Absolutely everyone who spends time asking or answering questions here will get their fair share of up and downvotes. The reason questions regarding why someone may have downvoted an answer relatively seldom appear here is because there is no definite answer to that question. A more interesting question is "How can I improve this answer?"
Answers should generally answer the question as it has been posed. In this case, the question is "Does parens for pattern matching need to be escaped inside sed regex-es?".
One way to improve your answer may be to address the user's issue with the parentheses (that is to say, explain how parentheses are used in regular expressions in sed
).
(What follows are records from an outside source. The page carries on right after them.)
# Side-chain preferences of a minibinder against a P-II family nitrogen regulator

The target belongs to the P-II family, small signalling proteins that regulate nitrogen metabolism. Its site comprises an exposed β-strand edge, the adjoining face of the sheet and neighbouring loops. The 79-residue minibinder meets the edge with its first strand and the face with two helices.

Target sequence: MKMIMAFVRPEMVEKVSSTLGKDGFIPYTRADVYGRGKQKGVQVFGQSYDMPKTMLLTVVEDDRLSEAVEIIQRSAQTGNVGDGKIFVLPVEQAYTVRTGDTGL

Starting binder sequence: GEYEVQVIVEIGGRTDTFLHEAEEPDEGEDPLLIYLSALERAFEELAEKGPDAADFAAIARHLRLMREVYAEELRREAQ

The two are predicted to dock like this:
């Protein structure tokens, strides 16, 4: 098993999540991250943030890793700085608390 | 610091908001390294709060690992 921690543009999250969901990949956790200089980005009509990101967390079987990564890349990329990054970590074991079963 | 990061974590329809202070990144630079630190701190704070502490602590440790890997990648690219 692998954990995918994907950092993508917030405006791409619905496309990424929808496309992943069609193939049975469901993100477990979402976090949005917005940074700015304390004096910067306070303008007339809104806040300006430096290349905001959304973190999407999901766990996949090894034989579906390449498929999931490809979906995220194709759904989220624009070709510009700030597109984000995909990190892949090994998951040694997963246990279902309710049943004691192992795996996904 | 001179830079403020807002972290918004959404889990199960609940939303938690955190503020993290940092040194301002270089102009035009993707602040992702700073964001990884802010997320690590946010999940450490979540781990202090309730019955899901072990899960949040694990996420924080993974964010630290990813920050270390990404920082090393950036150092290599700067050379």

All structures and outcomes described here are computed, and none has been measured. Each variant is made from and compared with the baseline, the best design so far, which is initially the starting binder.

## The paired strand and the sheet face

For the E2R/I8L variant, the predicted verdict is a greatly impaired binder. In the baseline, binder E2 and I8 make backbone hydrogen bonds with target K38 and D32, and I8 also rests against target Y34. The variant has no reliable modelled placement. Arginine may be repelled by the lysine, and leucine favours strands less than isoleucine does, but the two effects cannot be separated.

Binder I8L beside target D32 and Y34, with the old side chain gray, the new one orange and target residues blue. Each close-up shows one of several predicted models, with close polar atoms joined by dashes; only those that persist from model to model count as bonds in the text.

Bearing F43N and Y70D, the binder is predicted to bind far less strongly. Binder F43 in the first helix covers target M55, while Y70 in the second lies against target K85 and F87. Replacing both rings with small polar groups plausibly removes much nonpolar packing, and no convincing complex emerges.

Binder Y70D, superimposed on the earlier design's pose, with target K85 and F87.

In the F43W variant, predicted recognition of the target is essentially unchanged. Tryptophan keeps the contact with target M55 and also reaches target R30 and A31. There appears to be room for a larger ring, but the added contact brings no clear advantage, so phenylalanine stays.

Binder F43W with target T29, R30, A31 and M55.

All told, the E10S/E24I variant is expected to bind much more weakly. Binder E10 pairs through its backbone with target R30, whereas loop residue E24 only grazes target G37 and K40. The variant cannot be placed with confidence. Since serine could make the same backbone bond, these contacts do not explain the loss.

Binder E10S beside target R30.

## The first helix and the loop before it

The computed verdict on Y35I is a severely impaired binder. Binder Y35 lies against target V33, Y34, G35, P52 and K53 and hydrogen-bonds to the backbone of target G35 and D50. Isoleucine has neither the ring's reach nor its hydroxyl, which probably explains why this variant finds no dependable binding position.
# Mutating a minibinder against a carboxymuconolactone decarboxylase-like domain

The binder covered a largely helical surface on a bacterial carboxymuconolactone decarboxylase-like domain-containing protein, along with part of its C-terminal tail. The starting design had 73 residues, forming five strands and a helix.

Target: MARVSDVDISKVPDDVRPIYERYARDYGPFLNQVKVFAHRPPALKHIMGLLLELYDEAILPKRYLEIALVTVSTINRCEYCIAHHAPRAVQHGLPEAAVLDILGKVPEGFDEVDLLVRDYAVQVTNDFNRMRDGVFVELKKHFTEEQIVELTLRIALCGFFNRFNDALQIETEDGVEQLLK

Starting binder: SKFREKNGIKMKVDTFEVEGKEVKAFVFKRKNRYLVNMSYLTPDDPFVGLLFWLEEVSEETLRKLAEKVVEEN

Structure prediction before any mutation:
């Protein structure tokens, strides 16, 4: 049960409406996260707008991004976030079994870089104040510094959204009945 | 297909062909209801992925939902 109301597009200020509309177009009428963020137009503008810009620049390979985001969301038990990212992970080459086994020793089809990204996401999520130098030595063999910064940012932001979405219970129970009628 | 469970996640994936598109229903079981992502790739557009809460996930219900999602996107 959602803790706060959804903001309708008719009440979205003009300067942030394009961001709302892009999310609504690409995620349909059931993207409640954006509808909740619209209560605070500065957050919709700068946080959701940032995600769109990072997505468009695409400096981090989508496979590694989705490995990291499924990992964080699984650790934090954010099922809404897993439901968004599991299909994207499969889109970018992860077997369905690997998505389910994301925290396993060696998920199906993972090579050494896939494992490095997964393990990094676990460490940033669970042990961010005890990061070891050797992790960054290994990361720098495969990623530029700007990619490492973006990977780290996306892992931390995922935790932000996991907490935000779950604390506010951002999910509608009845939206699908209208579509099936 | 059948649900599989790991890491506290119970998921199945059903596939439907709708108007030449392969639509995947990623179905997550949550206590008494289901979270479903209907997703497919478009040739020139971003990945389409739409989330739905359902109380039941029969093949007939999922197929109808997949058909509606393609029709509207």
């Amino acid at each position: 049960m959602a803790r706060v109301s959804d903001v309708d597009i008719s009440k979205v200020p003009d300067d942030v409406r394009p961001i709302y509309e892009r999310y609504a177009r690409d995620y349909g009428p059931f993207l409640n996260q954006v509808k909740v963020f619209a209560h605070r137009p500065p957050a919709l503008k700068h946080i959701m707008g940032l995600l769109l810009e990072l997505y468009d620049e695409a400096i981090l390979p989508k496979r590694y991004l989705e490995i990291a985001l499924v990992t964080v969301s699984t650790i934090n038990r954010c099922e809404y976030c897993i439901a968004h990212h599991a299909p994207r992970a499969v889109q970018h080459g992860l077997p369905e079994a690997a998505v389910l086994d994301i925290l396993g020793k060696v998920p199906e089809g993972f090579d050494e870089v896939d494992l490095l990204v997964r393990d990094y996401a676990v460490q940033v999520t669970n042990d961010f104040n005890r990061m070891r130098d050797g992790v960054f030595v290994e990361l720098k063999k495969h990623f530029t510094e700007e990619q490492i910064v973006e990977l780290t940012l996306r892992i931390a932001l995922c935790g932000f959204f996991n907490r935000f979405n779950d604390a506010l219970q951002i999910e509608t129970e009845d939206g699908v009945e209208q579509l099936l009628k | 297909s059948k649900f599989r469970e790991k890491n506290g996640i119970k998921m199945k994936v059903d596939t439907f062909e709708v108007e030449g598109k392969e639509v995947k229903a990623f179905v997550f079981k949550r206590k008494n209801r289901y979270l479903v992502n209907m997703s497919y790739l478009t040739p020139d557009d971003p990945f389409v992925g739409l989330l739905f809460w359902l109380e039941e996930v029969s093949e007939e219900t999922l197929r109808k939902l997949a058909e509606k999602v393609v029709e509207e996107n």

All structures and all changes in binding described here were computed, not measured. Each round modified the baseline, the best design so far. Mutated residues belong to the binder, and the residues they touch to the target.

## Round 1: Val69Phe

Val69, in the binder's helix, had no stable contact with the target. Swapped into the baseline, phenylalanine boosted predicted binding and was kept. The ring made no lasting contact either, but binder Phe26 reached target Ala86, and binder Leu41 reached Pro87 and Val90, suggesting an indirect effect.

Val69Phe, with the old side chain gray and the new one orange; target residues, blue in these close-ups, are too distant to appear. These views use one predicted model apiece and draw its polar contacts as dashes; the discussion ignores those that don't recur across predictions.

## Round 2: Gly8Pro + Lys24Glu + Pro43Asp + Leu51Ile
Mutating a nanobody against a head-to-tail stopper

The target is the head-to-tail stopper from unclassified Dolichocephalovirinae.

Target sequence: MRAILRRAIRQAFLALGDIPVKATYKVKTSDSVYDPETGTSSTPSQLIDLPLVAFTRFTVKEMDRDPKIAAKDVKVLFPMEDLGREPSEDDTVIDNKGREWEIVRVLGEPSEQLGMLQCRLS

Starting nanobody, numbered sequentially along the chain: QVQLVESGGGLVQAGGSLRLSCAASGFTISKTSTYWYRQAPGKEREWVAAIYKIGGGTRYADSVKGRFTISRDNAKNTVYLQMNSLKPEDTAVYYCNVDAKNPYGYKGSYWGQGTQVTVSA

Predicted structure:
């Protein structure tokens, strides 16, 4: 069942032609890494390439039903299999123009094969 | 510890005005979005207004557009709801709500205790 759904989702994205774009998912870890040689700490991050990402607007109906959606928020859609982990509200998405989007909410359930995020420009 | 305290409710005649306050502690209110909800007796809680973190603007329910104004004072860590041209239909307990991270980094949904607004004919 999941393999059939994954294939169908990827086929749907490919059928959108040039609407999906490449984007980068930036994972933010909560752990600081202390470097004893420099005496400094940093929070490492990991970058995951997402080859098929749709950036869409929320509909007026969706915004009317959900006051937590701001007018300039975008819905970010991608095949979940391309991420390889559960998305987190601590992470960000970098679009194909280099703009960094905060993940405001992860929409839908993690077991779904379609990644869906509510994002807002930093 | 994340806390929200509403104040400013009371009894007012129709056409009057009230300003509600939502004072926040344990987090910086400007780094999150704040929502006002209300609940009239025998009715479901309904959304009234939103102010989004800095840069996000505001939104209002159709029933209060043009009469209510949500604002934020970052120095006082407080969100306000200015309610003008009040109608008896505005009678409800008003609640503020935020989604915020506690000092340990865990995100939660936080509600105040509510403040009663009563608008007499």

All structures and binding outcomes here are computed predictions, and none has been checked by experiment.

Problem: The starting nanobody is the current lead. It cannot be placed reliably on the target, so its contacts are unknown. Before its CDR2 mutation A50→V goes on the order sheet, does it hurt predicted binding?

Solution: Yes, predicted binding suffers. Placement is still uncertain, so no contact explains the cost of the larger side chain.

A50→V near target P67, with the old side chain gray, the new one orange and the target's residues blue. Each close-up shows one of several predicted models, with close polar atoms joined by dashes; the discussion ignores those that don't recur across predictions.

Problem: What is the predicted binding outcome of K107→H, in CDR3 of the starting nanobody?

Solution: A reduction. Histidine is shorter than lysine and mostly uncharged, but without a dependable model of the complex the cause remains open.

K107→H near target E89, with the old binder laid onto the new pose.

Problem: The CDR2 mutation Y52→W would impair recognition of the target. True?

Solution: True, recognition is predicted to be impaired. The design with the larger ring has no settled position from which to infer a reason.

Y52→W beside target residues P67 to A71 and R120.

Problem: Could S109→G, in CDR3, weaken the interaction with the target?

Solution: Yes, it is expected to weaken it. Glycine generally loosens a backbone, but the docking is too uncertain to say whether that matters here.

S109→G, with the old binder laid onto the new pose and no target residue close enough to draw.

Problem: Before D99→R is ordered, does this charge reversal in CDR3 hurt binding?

You may then recognise that the user is using the wrong sed
command (d
rather than s
), explain why, and then suggest what they should do instead.
This makes your text read more like an answer to the question instead of a comment on another answer or an expansion of somebody else's comment. We like specific answers to specific questions, not a discussion that moves from answers into comments into new answers based on ideas or follow-up questions in comments, etc. (these things are ok, but the resulting answer should still be an answer to the original question, at a minimum).
I would also avoid "This worked for me when solving a different issue and here's my code for that"-type of answers. If you are enthusiastic about a specific solution that you have come up with for your own problem, it is better to post a separate question that you immediately self-answer (this is allowed and encouraged as long as the question is not a duplicate of existing questions).
I'm also noticing now that your suggested sed
command is identical to the sed
command in the accepted answer.
What could you have done differently? Well, given that the point of your answer was to remove the anchoring of the regular expression and the g
flag at the end, you could have suggested this as an edit to the accepted answer. As it happens, this was instead an edit that I made (along with adding extra text), prompted by reading the accepted answer, prompted by the question bubbling up on our front page due to your answer.
An additional edit that could possibly be made to the accepted answer is to address the user's issue with parentheses or at least say why parentheses aren't needed or wanted in the suggested command. This is probably not enough to warrant its own answer though, as the second part of that answer would invariably have to duplicate the sed
command from the accepted answer again unless a novel and better approach is provided.